Whether you’re securing mineral and mining licenses or titles in preparation for the exploration and permitting phase, or your project is operating at capacity production, you will find value in working with a Prinslaw Associates team that focuses entirely on the mining industry.
Benefit from working with a team that includes a professional geologist and engineers, and many team members who have worked in-house for mining companies.
Leverage our global reach. We have advised public and private mining companies operating in Africa, North America, South America, Asia, Australia/Oceania and Europe on joint venture agreements, technical services agreements and offtake agreements, and have consulted on countless Aboriginal and environmental and regulatory issues at every phase of exploration and development through to mine reclamation and closure.
Experience our commitment to helping our clients reach their goals, from junior to major explorers, developers and producers.

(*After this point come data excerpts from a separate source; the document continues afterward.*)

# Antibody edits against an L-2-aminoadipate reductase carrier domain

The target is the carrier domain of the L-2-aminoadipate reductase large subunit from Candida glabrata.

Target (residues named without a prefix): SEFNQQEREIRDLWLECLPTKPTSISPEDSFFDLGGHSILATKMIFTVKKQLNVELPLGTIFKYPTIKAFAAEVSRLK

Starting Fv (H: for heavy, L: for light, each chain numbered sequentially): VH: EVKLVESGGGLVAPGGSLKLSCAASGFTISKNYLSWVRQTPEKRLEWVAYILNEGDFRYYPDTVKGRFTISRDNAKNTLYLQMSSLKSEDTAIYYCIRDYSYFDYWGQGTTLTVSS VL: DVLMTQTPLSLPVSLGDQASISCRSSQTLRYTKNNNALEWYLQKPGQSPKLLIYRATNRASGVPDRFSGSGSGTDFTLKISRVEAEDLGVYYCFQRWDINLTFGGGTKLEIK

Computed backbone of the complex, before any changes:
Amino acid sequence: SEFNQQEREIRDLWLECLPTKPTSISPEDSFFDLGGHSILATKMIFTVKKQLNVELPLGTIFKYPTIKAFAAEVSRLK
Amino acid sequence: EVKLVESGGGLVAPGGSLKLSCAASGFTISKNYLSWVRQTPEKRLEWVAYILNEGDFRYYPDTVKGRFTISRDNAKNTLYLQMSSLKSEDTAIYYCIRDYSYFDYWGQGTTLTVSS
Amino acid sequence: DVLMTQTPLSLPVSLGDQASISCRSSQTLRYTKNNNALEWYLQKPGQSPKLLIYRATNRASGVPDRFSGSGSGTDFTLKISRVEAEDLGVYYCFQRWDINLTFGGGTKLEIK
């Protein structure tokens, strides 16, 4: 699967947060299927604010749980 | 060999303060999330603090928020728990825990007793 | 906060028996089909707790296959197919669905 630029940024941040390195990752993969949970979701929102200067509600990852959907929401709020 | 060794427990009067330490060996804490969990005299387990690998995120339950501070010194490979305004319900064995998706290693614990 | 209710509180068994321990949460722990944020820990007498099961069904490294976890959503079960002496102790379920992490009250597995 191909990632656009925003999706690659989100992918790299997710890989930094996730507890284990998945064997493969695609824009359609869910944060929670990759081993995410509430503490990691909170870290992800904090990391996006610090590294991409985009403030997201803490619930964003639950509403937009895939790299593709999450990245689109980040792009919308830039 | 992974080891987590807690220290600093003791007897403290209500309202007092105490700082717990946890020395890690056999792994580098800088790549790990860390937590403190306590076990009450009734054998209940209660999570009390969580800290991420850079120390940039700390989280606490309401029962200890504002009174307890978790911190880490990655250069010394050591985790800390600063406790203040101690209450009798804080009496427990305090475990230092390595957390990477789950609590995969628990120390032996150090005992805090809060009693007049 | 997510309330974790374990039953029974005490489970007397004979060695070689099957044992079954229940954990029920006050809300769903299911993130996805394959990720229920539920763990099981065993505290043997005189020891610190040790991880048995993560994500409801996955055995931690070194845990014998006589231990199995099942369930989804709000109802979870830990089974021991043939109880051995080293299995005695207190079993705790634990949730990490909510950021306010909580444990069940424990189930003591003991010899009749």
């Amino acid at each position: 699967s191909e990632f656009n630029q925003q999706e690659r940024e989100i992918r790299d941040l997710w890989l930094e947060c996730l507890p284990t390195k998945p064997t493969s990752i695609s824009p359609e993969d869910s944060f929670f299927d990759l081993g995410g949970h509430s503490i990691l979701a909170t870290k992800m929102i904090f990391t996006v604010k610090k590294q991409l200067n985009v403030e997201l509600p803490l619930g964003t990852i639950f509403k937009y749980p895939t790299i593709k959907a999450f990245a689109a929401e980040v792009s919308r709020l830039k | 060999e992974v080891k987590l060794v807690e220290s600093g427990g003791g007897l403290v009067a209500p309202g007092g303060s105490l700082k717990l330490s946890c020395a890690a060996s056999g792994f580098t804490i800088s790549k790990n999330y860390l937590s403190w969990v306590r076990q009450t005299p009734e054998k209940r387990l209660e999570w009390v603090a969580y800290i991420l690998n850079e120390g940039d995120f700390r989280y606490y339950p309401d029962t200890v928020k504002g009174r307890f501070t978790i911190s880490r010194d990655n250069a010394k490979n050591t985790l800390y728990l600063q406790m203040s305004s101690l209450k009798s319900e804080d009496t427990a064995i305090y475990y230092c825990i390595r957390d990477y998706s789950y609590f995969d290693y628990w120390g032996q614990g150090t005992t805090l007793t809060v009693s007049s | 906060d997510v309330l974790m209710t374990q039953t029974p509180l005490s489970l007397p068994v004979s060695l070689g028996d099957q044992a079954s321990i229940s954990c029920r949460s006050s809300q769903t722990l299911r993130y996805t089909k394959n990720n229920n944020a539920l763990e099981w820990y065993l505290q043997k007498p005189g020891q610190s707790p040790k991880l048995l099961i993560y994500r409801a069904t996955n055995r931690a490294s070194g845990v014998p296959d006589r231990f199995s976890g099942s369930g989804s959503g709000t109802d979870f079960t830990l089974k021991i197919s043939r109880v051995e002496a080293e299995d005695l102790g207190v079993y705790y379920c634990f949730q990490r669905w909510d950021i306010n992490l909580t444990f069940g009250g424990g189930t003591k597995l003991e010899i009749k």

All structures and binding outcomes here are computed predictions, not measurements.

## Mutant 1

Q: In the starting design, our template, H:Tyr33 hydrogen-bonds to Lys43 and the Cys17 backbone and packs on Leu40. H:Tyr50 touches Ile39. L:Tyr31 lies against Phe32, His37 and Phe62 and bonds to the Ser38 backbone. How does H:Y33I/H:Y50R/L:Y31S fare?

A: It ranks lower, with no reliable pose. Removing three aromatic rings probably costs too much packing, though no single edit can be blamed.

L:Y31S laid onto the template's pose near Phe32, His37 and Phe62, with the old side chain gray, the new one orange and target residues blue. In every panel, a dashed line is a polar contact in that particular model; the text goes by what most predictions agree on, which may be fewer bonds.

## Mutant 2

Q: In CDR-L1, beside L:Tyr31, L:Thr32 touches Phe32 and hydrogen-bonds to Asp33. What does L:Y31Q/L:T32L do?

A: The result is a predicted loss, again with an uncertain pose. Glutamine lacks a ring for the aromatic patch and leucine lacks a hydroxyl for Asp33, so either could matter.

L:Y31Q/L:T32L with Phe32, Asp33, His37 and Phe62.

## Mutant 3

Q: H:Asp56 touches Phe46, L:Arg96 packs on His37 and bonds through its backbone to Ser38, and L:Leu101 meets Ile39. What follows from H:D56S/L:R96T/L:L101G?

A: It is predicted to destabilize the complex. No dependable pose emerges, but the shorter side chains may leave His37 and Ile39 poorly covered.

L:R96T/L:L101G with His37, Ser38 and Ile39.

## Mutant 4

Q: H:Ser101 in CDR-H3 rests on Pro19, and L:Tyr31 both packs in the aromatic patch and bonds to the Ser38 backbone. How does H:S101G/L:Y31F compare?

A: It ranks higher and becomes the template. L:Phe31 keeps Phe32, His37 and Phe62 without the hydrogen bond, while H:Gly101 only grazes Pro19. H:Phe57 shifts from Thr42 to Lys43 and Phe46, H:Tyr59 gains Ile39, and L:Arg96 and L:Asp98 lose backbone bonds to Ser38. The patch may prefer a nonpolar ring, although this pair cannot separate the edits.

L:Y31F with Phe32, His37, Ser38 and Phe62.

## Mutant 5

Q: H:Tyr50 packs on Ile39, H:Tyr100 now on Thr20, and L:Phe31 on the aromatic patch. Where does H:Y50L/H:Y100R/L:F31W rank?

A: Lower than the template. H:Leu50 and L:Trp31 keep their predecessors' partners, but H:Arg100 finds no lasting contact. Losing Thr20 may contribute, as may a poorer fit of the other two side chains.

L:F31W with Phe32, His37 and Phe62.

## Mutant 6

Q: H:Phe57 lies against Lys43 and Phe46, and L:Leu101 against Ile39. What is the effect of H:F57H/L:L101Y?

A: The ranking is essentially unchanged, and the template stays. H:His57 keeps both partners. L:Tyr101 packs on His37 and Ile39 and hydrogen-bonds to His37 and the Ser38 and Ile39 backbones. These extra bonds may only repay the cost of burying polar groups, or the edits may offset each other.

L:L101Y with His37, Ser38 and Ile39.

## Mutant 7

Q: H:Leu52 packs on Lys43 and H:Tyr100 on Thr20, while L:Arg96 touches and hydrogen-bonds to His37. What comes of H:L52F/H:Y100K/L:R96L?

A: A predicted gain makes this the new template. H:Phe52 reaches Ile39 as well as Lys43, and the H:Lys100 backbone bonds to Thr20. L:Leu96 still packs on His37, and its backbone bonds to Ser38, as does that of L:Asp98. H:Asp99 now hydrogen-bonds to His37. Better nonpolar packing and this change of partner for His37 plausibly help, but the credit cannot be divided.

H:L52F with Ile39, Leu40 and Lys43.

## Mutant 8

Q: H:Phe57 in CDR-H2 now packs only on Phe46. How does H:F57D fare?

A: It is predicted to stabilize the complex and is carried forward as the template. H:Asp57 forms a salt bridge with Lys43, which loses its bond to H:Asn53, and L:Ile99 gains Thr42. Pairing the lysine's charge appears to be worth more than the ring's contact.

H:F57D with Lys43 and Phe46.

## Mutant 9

We advise engineering, mining and geological consultants, prospectors, corporations, syndicates, joint ventures and financiers on the complete range of legal matters across every phase of your mining operation.
The journey of bringing a mining project to production involves dealing with government officials at all levels, whether to secure exploration rights, mining leases, building permits (for the mine, buildings and infrastructures), and restoration plans or social and environmental acceptance from surrounding communities and indigenous nations. As global demand for minerals continues to increase, emerging economies seek to secure long-term supply. With the stabilization of mineral prices, many countries continue to liberalize their mining policies, but with significant state controls. With this in mind, public policy experts have a greater role to play as world governments engage in the mining sector’s development.
Accordingly, as an owner or developer of mining projects you’ll benefit from alliances with public policy groups that can provide advice and strategic counsel on government policy and the best decision-making process to follow to achieve your short- and long-term goals.
Rely on Prinslaw Associates for deep, relevant insight. Our team maintains extensive contact with officials and elected representatives at all levels of government, and we have ties to consular officials who can engage and monitor local governments more effectively.
A successful corporate social responsibility program is often an essential component to mitigating risk and increasing investor confidence through enhanced cooperation with foreign governments and indigenous communities. Your Prinslaw Associates mining team has a diversified skill set—not only with respect to legal questions, corporate law and financing, but our clients also routinely consult us for advice on political analysis and risk assessment. Benefit from our combined understanding of the regulatory environment in international markets, government policy and mining disclosure to give you the advantage of a holistic approach to implementing your strategic plan.